== Information shown

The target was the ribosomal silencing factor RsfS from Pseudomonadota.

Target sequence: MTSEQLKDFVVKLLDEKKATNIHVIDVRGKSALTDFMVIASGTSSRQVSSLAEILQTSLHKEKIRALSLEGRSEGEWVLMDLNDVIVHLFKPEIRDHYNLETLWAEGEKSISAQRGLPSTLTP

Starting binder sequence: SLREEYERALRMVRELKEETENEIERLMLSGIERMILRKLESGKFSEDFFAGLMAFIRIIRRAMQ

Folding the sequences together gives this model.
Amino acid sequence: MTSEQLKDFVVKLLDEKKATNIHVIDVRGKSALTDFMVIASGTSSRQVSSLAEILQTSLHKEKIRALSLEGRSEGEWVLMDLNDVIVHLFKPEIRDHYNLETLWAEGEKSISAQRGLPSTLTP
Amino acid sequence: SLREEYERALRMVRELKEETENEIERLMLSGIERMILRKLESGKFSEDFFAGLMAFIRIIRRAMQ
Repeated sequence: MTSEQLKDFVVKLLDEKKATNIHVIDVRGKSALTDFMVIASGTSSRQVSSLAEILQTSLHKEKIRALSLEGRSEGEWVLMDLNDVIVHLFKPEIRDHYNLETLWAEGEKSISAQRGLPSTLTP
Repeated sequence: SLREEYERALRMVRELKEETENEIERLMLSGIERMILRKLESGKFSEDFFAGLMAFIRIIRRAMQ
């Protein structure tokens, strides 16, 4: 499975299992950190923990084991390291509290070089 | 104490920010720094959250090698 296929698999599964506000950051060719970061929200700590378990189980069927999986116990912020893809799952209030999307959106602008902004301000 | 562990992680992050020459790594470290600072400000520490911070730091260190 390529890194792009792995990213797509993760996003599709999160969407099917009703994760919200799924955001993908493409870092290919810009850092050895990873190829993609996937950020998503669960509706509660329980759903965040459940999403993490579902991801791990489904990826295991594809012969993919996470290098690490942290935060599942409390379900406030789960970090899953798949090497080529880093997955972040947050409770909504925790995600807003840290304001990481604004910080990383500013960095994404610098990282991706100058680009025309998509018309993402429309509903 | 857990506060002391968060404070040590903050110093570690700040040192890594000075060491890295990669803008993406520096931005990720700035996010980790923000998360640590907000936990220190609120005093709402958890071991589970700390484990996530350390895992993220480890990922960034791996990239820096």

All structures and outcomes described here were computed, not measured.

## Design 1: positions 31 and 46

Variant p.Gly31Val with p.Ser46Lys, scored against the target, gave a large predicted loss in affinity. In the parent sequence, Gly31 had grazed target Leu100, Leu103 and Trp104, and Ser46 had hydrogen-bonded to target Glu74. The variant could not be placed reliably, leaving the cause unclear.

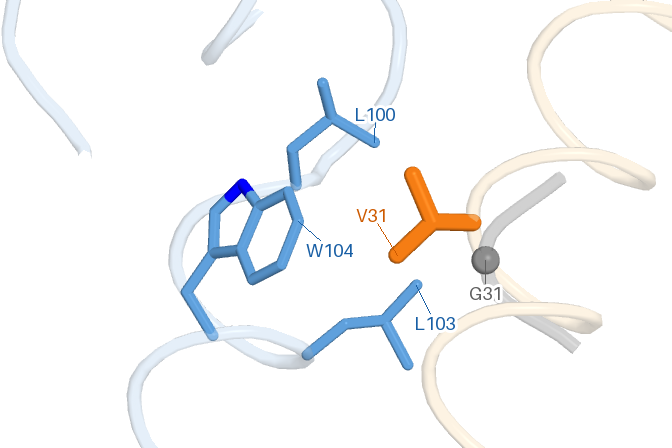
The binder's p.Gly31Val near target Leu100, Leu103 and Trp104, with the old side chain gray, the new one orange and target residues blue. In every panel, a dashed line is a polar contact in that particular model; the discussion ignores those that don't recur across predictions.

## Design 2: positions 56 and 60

====

The reply should consist only of the lines running from the one with "## Design 1: positions 31 and 46" through the end of the material, both included, copied exactly; please omit pictures.

#### Result of this exercise
## Design 1: positions 31 and 46

Variant p.Gly31Val with p.Ser46Lys, scored against the target, gave a large predicted loss in affinity. In the parent sequence, Gly31 had grazed target Leu100, Leu103 and Trp104, and Ser46 had hydrogen-bonded to target Glu74. The variant could not be placed reliably, leaving the cause unclear.

The binder's p.Gly31Val near target Leu100, Leu103 and Trp104, with the old side chain gray, the new one orange and target residues blue. In every panel, a dashed line is a polar contact in that particular model; the discussion ignores those that don't recur across predictions.

## Design 2: positions 56 and 60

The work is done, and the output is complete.